Pues bien, todo este cúmulo de desacertadas y locuaces decisiones, hicieron que irremediablemente tuviésemos que acabar haciendo autostop en varias ocasiones. Y esto último nos vino bien para comprobar, una vez más, la solidaridad de los chilenos, que en este caso, no solo nos llevaron de vuelta hasta el pueblo, sino que además nos dieron de comer y beber. (Esto deja entrever la precariedad de nuestra situación)
Pero para comilona la que nos dimos por la noche, que aun siendo mis amigas vegetarianas, fueron partícipes de un rico y chamuscado asado que nuestro couchsurfer se empeñó en hacer; casi tan delicioso como la chorrillana de Santiago.

Y entre las aficiones de “el Sebas”, nuestro anfitrión, estaba la de hacer de DJ y la de disfrazarse de extraterrestre, y nosotras, lo quisimos compartir con él.
Vivimos muchas vicisitudes en el país de los seísmos y conocimos personas muy gratas, como Fabián y Sebas, nuestros anfitriones por unos días; y como Alan y César, dos chicos que nos acompañaron en nuestro efímero paso por Bolivia, el país que en 1967 vio morir al Che, el país de Evo Morales.
Tras casi nueve horas de micro (que después de las 17 de Buenos Aires – Mendoza pasaron fugaces) arribamos a Uyuni, un municipio situado al sudoeste de Bolivia.

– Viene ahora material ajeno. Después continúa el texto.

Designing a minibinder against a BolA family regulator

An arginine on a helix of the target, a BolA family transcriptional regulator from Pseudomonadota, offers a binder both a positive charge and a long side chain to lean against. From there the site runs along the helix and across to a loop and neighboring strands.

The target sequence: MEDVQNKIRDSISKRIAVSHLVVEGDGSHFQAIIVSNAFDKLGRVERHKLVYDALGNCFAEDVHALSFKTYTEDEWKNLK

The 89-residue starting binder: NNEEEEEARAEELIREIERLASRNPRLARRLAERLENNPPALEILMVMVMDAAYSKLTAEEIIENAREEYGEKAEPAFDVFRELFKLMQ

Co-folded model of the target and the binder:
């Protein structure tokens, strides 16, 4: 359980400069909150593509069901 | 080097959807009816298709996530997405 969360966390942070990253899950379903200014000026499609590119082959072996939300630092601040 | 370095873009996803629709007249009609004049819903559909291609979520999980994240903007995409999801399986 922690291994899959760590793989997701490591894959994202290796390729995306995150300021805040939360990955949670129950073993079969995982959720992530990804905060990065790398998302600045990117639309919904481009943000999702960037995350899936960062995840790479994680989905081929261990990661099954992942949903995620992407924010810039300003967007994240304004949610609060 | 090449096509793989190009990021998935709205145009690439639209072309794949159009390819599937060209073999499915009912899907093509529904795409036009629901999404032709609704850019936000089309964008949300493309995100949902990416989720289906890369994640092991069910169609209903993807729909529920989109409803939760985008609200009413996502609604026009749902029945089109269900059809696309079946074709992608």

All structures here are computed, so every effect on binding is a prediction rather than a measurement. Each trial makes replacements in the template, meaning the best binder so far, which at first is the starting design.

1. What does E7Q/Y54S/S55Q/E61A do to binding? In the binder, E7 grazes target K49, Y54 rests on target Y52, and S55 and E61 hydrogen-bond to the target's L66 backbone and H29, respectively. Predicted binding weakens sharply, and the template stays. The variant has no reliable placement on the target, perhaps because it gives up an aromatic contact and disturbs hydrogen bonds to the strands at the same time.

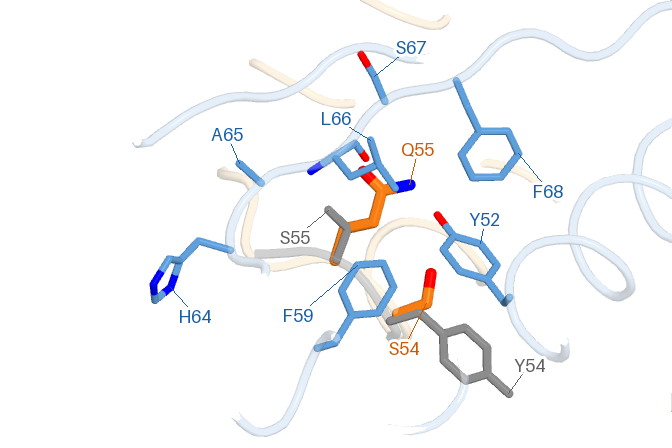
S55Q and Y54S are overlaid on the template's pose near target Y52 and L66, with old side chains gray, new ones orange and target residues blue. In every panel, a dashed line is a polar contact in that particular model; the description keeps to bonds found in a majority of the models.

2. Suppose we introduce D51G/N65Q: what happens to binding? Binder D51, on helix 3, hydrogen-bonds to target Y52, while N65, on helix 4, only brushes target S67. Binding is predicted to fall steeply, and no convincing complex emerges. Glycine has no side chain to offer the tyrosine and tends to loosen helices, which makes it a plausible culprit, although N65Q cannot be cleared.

Ni si quiera había bajado aún las escaleras del bus y ya sentía clavadas en mi blanco rostro varias miradas.
Faranji como dirían en Etiopía.
Entonces fue cuando recordé a mi padre diciéndome: “sé discreta, intenta pasar desapercibida.”
Misión imposible.
Nosotros y nuestras mochilas se convirtieron en el centro de atención de todos aquellos que nos querían vender algún tour. Rectifico, aquellas, porque no recuerdo ningún rostro masculino.

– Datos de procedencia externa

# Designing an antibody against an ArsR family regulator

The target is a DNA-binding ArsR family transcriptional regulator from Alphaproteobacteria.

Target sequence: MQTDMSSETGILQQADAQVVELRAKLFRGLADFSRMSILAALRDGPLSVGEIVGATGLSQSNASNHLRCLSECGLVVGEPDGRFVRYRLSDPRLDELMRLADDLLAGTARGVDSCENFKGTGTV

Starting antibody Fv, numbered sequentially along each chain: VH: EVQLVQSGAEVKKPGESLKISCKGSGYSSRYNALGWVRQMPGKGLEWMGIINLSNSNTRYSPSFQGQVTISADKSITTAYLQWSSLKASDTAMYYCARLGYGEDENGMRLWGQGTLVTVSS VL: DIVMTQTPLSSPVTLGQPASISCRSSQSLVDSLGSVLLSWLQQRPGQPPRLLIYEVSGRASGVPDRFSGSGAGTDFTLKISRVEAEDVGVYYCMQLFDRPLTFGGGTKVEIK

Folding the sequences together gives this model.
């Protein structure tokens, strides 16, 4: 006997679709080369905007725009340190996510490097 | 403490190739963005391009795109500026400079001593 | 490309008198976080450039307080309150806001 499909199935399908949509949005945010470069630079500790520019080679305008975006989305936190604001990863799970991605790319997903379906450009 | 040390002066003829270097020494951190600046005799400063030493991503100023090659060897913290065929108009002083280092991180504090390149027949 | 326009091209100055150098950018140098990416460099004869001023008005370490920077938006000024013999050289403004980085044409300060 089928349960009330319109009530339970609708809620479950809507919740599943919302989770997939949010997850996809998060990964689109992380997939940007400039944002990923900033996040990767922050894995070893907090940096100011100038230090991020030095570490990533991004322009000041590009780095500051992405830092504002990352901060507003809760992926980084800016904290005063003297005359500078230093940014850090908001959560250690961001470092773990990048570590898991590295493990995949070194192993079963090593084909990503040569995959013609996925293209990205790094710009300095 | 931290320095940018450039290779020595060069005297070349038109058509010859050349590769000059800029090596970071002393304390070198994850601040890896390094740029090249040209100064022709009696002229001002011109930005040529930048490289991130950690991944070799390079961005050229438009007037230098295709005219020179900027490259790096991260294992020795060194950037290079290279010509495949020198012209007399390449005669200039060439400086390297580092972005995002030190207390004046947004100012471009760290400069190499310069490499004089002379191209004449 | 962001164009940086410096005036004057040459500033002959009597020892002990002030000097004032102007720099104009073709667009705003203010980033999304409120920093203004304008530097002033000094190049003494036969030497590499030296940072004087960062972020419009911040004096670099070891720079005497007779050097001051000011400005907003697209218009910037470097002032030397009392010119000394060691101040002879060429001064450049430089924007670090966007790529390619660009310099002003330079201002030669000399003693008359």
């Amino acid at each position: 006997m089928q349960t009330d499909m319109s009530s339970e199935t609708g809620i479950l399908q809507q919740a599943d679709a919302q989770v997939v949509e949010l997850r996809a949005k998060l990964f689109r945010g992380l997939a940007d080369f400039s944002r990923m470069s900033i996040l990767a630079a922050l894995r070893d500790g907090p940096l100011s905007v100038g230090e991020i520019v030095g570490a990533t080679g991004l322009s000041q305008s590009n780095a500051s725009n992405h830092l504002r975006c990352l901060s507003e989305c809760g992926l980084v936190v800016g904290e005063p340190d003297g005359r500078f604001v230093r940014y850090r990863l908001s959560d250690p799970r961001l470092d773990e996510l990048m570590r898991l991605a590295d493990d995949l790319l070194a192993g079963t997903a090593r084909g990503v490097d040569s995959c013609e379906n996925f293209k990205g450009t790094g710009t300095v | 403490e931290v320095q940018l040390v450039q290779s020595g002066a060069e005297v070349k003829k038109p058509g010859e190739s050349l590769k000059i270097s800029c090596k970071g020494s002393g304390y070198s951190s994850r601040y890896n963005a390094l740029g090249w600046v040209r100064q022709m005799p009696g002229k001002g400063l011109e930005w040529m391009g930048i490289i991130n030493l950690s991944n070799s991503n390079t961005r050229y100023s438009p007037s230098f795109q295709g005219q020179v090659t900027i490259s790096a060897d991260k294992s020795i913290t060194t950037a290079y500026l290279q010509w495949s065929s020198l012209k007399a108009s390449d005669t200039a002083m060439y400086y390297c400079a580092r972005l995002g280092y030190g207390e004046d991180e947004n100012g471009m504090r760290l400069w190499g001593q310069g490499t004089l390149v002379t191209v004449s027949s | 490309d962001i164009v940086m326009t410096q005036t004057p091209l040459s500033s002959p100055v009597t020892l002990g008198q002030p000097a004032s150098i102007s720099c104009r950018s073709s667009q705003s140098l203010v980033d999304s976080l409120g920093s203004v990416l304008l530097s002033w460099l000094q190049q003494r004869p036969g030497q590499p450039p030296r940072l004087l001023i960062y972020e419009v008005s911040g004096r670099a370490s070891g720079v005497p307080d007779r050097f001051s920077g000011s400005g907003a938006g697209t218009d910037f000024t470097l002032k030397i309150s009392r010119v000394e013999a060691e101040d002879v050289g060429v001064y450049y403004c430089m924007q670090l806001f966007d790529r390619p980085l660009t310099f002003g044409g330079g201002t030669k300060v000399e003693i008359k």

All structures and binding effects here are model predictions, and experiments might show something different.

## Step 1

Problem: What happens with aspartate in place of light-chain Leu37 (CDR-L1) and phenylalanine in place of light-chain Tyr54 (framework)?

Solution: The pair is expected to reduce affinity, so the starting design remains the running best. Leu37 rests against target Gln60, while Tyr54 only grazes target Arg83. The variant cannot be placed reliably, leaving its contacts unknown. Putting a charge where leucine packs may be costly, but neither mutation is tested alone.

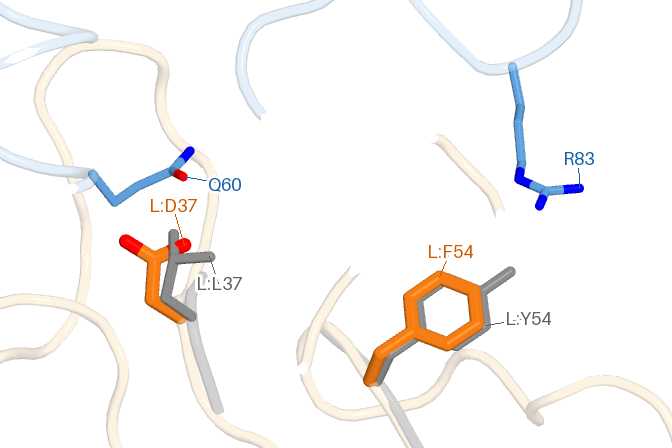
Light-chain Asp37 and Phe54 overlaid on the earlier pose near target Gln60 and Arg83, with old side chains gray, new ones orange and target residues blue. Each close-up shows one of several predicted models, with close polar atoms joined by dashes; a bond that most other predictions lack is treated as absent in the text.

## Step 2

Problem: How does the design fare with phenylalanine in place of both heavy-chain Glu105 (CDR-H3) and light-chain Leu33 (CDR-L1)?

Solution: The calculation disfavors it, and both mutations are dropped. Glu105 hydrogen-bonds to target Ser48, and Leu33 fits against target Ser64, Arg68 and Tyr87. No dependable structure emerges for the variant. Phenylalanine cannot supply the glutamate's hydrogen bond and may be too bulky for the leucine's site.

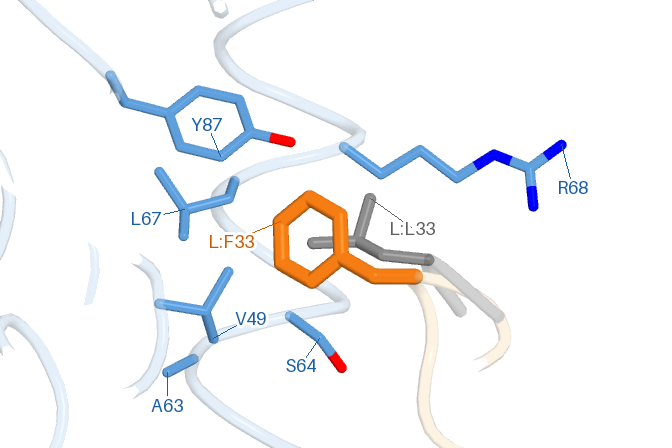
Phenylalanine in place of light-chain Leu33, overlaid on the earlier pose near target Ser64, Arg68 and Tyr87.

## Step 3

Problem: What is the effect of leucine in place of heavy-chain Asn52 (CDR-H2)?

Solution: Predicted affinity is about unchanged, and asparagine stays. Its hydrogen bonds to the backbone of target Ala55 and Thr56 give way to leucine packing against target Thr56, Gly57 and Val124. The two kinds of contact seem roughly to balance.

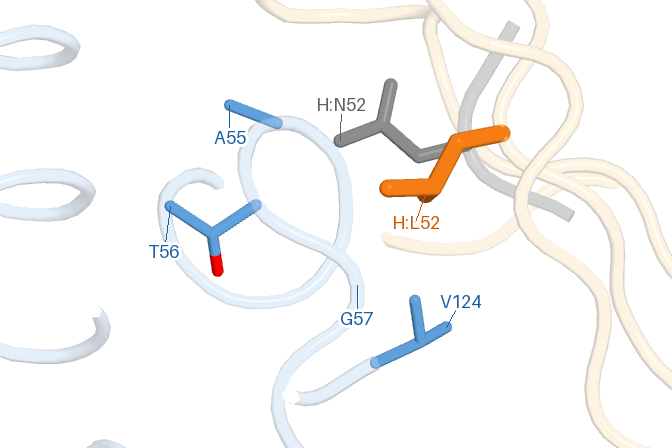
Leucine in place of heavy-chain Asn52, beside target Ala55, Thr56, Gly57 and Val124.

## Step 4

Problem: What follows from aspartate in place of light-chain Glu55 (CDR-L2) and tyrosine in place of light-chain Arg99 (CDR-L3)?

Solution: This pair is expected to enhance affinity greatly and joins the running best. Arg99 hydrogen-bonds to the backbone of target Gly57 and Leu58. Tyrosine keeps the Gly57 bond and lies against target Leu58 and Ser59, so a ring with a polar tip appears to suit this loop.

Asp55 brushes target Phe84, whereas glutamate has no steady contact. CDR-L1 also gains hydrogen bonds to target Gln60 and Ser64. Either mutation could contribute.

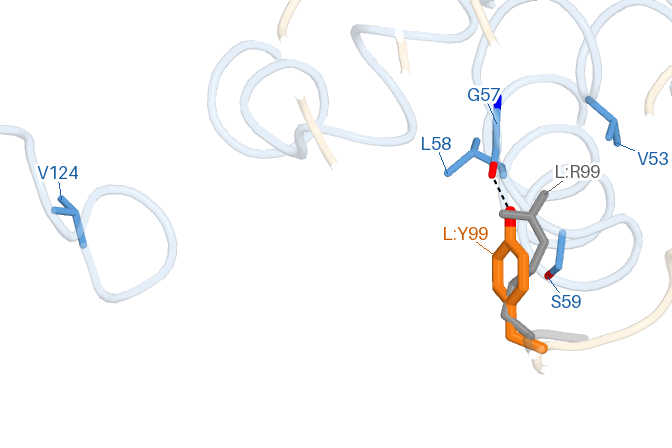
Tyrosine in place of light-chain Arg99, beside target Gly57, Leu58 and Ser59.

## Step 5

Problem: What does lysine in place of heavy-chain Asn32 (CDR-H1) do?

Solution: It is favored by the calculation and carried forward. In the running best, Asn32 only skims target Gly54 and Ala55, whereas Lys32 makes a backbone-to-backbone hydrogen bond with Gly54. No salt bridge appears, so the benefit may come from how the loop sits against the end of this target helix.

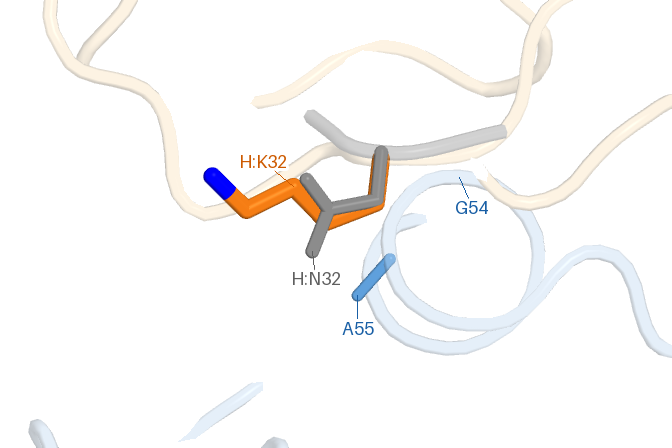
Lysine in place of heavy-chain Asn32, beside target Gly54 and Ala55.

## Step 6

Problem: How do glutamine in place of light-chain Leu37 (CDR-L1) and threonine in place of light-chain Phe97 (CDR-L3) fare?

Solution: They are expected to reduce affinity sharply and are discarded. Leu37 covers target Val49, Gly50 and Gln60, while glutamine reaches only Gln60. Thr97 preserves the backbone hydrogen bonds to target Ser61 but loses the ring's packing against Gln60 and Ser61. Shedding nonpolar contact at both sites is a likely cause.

Por su insistencia y nuestro cansancio, lo consiguieron.

Rumbo al salar de Uyuni, el mayor desierto de sal continuo y alto del mundo.
Y de camino, por si después de una semana y media de viaje aún no nos habíamos acostumbrado a la altura, fuimos mascando hojas de coca, que por cierto, no fueron ningún manjar. Pero lo que a mí sí me pareció un verdadero manjar fueron los chicharritos de plátano, acabé con las existencias de chicharritos en Uyuni, los vendedores todavía me echan de menos.
La melancolía se apodera del indeciso color de los minutos que preceden a la llegada del crepúsculo, con el que dijimos adiós a ese infinito que se tornaba entre blanco y anaranjado.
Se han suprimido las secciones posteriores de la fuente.